(Excertos do meu texto de
introdução ao livro de fotografias Fátima
– Enquanto Houver Portugueses, que será por mim apresentado este sábado, 1 de Abril, às 17h, na Cordoaria Nacional, em
Lisboa, no âmbito da exposição antológica do fotógrafo que ali se pode
visitar.)
Rostos, expressões, sentimentos,
experiências. Vidas vividas.
Desde que comecei a tentar
perscrutar o que atrai tanta gente a Fátima, as pessoas e as suas vidas são uma
das razões para eu próprio me aproximar do mistério. Ainda mais porque,
enquanto crente e cristão (já tentarei explicar o que pode caber nestas
expressões), não acredito que a mãe de Jesus apareça fisicamente em cima de
azinheiras ou em outros locais. Aceito, no entanto, que, na sua busca
espiritual, haja pessoas que acreditam nessa experiência enquanto realidade e
acabem por descobrir o sagrado dentro de si mesmas.
São estas pessoas, e é este
sagrado, que nos falam nas fotos de Alfredo Cunha reunidas neste álbum. (...)
Adivinham-se, aliás, expressões,
sentimentos, experiências e vidas muito diversas.

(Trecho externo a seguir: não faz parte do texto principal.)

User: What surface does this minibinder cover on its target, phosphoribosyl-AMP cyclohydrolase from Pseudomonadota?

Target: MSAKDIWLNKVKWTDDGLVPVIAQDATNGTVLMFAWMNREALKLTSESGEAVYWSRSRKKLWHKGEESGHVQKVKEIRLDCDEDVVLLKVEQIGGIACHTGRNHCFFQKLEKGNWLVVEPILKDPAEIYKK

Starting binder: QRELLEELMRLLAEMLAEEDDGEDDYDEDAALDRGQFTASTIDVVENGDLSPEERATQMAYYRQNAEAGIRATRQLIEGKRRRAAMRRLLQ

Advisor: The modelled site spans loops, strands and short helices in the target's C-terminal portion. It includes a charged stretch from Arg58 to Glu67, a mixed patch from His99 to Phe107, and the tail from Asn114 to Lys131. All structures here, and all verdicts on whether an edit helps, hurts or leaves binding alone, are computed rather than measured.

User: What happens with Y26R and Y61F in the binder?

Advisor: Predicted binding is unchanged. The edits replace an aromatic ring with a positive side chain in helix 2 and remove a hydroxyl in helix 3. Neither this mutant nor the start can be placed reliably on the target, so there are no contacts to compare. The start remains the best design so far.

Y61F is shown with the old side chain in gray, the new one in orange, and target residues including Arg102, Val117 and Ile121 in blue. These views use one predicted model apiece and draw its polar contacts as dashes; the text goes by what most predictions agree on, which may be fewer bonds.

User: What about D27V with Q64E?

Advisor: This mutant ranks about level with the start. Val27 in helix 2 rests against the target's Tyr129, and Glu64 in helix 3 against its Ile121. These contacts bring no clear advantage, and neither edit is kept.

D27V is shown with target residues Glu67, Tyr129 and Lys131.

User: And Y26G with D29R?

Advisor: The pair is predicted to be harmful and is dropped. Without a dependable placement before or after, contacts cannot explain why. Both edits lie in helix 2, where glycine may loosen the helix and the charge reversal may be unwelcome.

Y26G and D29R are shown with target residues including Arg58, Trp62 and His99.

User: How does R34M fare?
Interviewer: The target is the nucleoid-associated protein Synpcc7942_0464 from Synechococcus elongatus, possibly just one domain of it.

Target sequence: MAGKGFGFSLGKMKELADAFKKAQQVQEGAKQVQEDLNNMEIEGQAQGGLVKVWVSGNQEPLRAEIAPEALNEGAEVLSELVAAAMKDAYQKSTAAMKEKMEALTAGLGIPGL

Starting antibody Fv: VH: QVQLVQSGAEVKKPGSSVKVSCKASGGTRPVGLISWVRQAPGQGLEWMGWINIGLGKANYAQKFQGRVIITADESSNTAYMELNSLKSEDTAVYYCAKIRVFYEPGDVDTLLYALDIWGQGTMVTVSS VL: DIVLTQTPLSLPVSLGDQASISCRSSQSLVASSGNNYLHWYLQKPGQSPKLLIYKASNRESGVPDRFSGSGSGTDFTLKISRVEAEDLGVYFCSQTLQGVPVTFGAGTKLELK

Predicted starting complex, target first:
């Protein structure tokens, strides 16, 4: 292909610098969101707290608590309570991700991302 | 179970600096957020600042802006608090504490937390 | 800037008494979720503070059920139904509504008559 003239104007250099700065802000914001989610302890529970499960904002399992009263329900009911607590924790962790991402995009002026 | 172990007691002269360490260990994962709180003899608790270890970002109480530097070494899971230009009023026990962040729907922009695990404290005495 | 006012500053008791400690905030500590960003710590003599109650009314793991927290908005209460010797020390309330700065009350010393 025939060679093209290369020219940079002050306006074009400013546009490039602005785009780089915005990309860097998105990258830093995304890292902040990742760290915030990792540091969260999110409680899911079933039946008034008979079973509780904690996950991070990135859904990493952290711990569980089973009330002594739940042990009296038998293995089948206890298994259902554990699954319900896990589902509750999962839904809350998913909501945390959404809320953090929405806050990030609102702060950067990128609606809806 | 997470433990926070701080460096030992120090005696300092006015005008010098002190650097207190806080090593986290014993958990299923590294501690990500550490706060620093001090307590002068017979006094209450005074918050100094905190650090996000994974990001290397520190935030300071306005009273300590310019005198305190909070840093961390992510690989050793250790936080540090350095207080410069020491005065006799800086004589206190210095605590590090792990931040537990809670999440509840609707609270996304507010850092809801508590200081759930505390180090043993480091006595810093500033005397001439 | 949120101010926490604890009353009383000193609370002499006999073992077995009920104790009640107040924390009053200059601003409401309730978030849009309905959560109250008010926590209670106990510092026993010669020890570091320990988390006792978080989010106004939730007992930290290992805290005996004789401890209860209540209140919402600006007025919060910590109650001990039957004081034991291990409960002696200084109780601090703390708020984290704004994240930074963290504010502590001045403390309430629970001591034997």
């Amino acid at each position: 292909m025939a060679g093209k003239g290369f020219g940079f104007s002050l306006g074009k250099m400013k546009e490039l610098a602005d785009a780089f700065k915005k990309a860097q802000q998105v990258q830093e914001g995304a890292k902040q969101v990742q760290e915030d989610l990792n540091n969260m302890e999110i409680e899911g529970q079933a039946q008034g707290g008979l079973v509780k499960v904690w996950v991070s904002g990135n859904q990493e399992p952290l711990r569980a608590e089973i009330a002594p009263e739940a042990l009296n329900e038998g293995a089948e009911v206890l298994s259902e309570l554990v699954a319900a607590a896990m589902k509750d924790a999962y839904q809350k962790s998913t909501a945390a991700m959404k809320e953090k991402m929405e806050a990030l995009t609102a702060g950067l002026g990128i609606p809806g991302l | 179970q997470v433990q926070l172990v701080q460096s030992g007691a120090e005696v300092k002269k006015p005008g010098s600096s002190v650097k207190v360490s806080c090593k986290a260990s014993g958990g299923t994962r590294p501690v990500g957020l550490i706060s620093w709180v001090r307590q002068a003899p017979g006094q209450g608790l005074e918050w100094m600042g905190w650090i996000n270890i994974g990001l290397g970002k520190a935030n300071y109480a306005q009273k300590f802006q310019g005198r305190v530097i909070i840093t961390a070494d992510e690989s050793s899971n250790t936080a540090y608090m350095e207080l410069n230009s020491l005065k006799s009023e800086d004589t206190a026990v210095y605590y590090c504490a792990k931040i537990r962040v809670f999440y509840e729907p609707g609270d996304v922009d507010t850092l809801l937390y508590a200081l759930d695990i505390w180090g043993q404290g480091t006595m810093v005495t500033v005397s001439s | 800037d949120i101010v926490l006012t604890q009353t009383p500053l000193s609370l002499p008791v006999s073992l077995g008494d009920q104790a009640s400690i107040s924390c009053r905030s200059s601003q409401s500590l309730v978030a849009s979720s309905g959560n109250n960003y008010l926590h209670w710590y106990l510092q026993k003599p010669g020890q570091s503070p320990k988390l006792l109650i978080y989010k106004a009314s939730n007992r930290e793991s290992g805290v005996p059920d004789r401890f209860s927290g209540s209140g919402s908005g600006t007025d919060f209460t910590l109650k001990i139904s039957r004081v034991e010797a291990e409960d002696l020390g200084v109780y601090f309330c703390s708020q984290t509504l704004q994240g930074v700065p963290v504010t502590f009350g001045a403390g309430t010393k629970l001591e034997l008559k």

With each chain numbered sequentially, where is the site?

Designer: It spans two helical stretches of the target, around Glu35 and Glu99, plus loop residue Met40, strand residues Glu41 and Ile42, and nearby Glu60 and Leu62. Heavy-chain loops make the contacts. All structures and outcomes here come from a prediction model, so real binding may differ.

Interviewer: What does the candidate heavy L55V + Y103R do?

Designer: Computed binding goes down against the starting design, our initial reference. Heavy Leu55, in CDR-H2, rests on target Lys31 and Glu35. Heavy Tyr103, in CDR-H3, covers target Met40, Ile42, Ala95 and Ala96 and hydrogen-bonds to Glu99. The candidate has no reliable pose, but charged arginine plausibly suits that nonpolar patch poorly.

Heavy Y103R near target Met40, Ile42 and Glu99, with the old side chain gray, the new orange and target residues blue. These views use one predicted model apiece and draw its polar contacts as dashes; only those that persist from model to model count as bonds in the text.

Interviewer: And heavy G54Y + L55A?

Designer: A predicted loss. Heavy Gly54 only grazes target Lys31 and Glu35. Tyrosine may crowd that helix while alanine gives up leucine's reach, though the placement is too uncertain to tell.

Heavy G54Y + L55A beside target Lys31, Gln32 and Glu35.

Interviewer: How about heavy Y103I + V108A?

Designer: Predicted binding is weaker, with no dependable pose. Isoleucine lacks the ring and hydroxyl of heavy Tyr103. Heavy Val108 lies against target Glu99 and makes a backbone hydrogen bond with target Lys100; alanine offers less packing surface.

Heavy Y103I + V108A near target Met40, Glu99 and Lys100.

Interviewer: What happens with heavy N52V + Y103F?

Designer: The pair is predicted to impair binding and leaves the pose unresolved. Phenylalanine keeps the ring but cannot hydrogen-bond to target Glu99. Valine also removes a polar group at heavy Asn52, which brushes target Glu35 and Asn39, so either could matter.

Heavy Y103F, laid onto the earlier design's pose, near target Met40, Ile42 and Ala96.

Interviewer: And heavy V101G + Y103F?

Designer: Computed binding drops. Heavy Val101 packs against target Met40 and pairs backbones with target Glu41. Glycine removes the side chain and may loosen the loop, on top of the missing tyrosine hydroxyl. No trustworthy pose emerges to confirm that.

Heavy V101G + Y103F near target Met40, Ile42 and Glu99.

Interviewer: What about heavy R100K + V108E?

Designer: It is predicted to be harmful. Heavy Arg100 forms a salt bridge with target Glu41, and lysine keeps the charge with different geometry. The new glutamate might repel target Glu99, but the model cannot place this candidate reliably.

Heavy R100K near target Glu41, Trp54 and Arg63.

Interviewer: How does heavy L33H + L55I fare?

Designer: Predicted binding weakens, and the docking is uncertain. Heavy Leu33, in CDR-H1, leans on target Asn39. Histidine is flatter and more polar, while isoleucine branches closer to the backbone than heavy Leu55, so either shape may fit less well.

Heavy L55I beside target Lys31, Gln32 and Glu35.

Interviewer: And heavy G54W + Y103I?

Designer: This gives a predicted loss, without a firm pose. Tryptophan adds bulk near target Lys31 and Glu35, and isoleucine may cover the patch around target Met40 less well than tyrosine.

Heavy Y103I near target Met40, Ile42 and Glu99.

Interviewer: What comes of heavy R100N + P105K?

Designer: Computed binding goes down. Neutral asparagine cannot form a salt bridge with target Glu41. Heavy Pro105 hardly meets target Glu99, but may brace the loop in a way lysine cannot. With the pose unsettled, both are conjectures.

Seja o pai que vai de joelhos
levando o seu bebé ao colo, as jovens que se abraçam, as pessoas que
carregam ou mostram imagens religiosas
como quem exibe uma senha de identidade, a partilha do fogo de uma vela, ou os
momentos de descanso, mesmo no meio das celebrações litúrgicas. Ou, ainda, a
comoção e a profundidade do olhar durante as procissões das velas e do adeus,
esteticamente únicas e belíssimas (...), e que são dois momentos que redimem em
absoluto o mau gosto de grande parte da iconografia que à volta do fenómeno se
pode encontrar.
Ao longo de décadas, têm sido
estas pessoas, milhões de rostos assim, a construir Fátima. Desde o início do
fenómeno, em 1917, quando três crianças, guardadoras de rebanhos, contaram ter
visto a mãe de Jesus, numa experiência espiritual que espelhava o que era
vivido no tempo. A partir do que era a prática católica da época, elas
construíram – sobretudo Lúcia, a mais velha – uma narrativa que remetia para a
importância e a perpetuação das devoções, linguagem e espiritualidade do tempo.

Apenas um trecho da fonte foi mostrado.